Thank you again for contacting Yahoo! Customer Care.
johnmeyer wrote on 3/15/2006, 11:49 AM
The last few days, I've started to have outgoing mail rejected (I have the advance Yahoo mail that lets me send mail through Yahoo from Outlook). Usually, if I open the mail (which is now sitting in my Out Basket) and click on Send again, it goes through the next time. This is happening about 20% of the time, and is definitely new behavior in the past ten days.
B.Verlik wrote on 3/17/2006, 3:23 PM
******Thank you for writing to Yahoo! Mail Plus Customer Care.

We are sorry to hear about the issue you have experienced. We have
checked our servers and our mail systems appear to be working at the
moment. The issue may have been transient or network related.

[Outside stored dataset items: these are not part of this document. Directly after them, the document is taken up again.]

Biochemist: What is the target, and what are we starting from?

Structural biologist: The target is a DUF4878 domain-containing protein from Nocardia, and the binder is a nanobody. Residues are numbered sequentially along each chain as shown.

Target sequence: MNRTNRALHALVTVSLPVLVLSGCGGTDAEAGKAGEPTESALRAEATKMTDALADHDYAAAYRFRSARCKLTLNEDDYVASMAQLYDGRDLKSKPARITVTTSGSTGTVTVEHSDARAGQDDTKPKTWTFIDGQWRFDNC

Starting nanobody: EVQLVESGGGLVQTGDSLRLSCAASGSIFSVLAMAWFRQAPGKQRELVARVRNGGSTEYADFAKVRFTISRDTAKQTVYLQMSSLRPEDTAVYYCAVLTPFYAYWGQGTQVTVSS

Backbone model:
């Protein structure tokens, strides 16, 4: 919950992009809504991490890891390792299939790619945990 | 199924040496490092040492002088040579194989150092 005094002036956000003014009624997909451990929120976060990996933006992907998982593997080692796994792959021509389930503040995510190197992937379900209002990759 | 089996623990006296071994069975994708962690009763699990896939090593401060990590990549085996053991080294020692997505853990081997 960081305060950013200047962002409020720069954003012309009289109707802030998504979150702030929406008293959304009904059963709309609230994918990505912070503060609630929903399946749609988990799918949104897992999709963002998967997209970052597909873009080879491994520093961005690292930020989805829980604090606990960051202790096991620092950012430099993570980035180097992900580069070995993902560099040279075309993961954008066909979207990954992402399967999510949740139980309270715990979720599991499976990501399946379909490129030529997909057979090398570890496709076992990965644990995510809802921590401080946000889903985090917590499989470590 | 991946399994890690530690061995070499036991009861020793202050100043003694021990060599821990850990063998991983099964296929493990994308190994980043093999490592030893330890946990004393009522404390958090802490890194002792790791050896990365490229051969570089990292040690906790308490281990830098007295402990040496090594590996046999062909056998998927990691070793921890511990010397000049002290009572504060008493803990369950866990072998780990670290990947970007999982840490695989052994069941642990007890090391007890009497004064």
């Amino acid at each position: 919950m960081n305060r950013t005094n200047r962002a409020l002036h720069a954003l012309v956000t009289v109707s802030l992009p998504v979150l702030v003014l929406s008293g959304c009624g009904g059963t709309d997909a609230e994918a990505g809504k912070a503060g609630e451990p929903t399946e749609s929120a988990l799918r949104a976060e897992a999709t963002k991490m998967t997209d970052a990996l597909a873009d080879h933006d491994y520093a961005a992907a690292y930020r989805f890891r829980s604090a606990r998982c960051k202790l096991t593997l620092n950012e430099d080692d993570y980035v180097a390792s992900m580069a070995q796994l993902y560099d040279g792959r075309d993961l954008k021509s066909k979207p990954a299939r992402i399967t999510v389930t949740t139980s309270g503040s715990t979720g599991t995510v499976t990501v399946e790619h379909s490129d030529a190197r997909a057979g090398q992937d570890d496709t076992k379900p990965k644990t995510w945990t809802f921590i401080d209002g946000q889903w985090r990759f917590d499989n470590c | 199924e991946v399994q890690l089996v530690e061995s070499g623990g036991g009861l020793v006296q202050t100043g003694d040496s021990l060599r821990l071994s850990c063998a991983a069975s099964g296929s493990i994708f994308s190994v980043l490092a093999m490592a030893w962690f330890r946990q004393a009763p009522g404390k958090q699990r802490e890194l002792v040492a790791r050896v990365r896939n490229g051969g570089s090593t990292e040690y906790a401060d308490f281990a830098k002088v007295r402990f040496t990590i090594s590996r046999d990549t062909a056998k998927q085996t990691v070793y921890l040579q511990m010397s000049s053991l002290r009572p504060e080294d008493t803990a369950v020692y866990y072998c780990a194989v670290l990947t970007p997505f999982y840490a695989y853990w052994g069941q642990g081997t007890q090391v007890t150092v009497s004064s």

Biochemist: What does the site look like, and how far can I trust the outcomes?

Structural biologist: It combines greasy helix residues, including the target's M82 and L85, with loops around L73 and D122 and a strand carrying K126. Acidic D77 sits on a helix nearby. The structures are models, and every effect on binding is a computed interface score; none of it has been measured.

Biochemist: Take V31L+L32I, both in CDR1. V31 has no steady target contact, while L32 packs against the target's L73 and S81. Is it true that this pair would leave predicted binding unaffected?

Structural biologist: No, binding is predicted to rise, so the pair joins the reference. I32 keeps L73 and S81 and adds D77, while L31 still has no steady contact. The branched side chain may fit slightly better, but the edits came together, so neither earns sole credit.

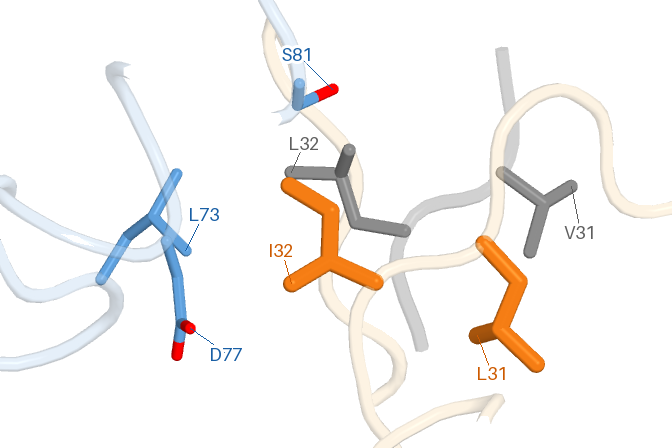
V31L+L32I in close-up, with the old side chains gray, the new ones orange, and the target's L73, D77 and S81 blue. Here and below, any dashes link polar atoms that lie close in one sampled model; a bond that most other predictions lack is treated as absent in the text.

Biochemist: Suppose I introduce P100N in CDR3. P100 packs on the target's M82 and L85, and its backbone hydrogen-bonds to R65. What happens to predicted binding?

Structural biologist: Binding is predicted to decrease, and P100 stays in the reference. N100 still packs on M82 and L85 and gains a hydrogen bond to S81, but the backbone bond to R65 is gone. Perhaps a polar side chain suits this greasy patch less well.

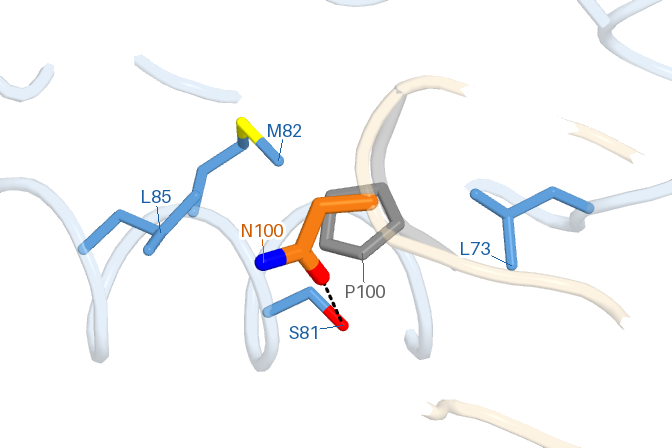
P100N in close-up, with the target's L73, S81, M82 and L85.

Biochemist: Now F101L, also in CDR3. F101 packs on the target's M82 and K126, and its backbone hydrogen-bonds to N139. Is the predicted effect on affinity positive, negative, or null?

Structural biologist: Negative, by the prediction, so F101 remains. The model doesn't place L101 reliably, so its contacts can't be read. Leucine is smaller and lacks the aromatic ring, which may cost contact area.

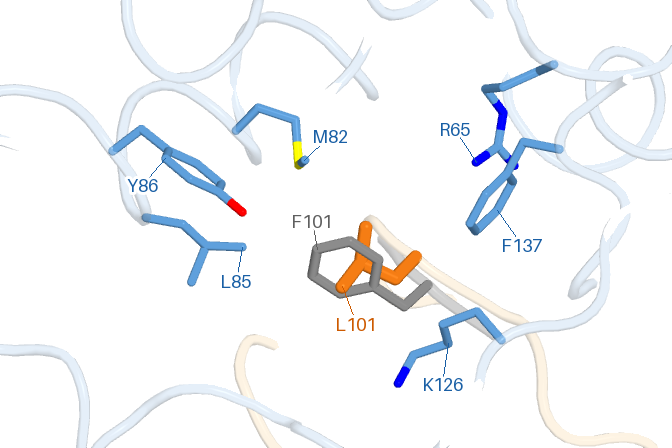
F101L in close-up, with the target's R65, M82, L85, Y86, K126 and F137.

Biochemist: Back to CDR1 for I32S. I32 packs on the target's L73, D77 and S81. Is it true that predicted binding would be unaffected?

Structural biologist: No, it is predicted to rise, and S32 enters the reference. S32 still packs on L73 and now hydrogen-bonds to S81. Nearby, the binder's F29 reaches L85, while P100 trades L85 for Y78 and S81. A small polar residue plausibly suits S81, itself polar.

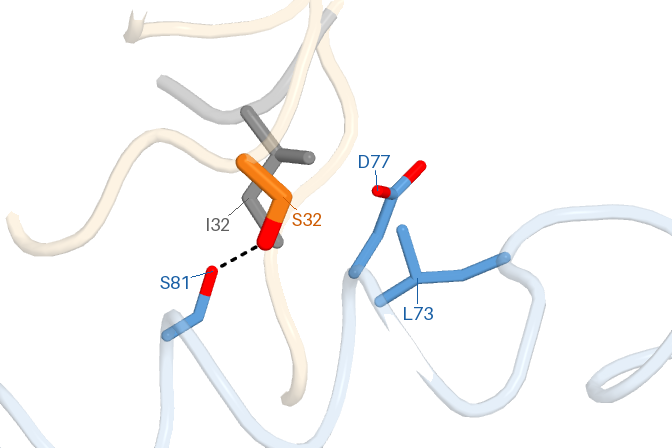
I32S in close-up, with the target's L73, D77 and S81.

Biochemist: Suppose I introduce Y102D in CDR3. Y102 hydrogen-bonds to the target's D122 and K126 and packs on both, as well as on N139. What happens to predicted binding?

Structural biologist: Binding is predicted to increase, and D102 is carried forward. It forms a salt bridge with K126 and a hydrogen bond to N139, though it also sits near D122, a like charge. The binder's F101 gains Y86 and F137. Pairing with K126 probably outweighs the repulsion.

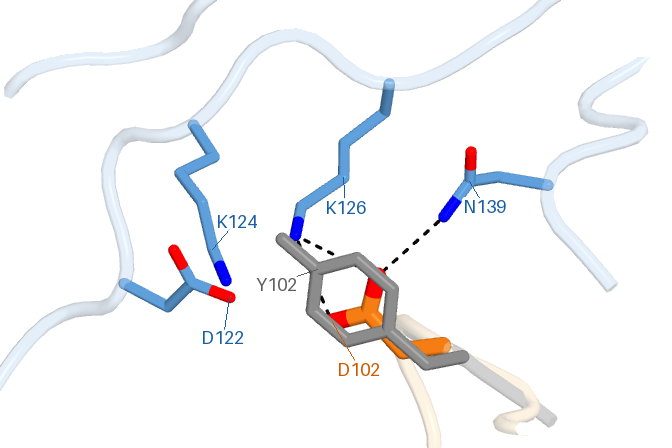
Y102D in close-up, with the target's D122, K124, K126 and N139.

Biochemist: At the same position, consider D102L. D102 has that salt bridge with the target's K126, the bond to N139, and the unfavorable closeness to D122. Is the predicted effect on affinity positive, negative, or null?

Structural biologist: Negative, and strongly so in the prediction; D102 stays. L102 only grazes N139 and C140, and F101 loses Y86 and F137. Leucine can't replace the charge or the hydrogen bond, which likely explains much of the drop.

If the issue persists, the best solution is to have the mail system
administrator or postmaster of the internet service provider or domain,
with which you are experiencing the issue, contact us directly via the
Yahoo! Mail Help page below in order to investigate the issue in further
details.



http://help.yahoo.com/help/us/mail/defer/defer-03.html

We apologize for the inconvenience.

Thank you again for contacting Yahoo! Customer Care.
Message last edited on 3/14/2006 5:04:59 PM, by earthrisers.******


Looks like Yahoo is blowin' smoke up the Wahoo
Coursedesign wrote on 3/17/2006, 4:52 PM
It would seem to be worthwhile to investigate this more, if some people have frequent problems and others have no problems.

I have had about 15,000 incoming and 4-5,000 outgoing e-mail via my Yahoo account, and they never lost a message, whether inbound or outbound.